------ Input records ------

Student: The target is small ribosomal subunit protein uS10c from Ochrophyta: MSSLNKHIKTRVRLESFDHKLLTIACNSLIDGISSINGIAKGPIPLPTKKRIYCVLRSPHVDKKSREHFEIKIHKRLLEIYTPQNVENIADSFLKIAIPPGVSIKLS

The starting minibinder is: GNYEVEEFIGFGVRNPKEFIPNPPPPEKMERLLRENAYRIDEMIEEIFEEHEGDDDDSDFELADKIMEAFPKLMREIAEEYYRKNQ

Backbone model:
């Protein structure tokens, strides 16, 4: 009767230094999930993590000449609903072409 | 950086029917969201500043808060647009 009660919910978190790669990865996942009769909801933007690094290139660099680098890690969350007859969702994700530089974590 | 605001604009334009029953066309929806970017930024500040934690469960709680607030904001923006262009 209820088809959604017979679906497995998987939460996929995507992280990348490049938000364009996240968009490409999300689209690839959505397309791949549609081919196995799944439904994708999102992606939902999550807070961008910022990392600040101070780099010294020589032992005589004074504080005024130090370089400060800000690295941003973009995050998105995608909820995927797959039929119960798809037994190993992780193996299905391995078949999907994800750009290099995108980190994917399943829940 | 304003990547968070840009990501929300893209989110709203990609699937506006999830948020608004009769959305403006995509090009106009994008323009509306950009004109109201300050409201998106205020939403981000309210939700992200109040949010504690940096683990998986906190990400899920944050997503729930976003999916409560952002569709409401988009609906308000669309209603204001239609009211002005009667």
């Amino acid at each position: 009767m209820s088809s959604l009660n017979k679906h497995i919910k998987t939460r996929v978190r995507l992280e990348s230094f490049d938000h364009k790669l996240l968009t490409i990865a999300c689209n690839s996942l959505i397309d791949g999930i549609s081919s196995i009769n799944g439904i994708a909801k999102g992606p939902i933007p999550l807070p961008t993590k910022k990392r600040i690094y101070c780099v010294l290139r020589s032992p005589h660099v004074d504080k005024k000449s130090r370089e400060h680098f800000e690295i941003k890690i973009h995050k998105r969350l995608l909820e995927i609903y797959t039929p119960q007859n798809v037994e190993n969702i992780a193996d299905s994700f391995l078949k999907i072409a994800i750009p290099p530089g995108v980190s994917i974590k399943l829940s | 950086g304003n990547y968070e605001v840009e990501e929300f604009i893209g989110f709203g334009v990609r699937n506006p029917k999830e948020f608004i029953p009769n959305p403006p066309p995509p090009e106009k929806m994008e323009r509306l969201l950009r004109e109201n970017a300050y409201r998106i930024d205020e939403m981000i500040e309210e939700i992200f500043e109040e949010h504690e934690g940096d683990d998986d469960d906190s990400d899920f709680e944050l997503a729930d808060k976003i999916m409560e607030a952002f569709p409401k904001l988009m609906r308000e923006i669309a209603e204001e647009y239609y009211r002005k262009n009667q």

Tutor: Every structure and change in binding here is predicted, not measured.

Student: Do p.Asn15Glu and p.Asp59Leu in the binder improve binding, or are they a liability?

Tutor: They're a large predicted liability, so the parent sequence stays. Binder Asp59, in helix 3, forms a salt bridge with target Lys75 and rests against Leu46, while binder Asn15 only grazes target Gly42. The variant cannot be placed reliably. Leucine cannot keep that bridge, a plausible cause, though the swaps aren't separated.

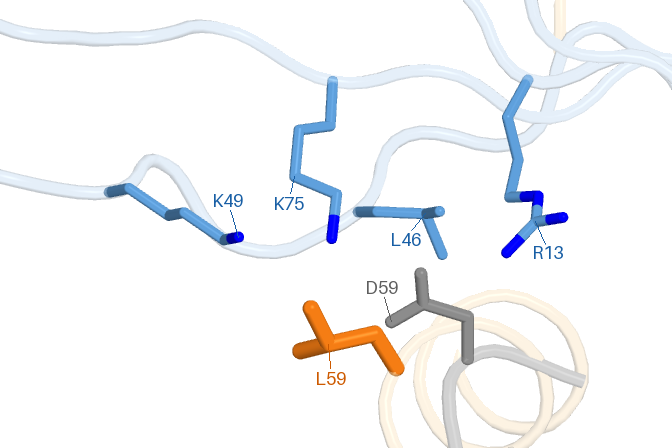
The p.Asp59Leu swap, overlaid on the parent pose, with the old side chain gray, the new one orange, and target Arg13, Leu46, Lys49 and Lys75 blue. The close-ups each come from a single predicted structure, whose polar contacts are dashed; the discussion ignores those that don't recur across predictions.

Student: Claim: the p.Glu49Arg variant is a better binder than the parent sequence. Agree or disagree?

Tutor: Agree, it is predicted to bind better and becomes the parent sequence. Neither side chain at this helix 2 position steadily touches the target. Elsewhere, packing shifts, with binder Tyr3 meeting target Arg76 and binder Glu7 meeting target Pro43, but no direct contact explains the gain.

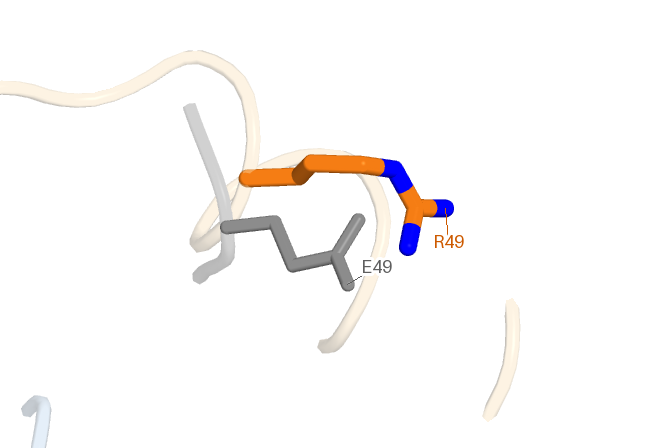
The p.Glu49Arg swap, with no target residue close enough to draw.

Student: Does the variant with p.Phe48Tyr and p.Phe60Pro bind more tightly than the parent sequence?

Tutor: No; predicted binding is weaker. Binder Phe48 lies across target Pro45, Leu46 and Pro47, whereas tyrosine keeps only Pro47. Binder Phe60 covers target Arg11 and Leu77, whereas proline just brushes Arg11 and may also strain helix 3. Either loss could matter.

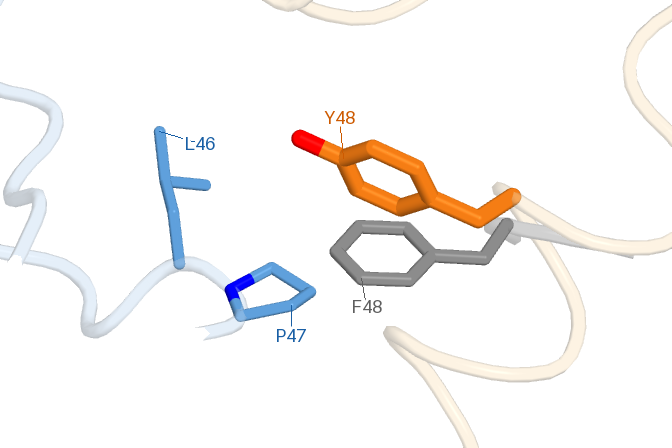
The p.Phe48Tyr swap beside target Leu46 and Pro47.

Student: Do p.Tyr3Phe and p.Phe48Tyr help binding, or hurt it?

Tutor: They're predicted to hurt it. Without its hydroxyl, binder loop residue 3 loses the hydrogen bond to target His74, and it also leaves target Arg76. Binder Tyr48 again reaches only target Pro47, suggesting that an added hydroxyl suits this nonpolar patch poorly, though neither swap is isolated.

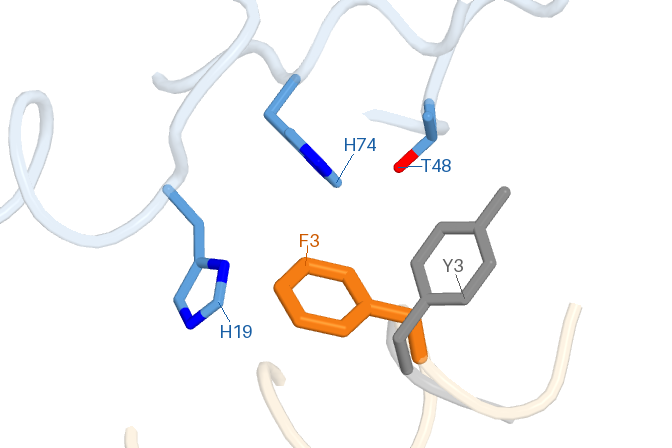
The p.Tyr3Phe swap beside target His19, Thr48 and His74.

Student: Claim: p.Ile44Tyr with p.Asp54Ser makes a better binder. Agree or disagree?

------

Task goal | For every line in the data above that holds "disagree", return the line itself.

Response below |
Student: Claim: the p.Glu49Arg variant is a better binder than the parent sequence. Agree or disagree?
Student: Claim: p.Ile44Tyr with p.Asp54Ser makes a better binder. Agree or disagree?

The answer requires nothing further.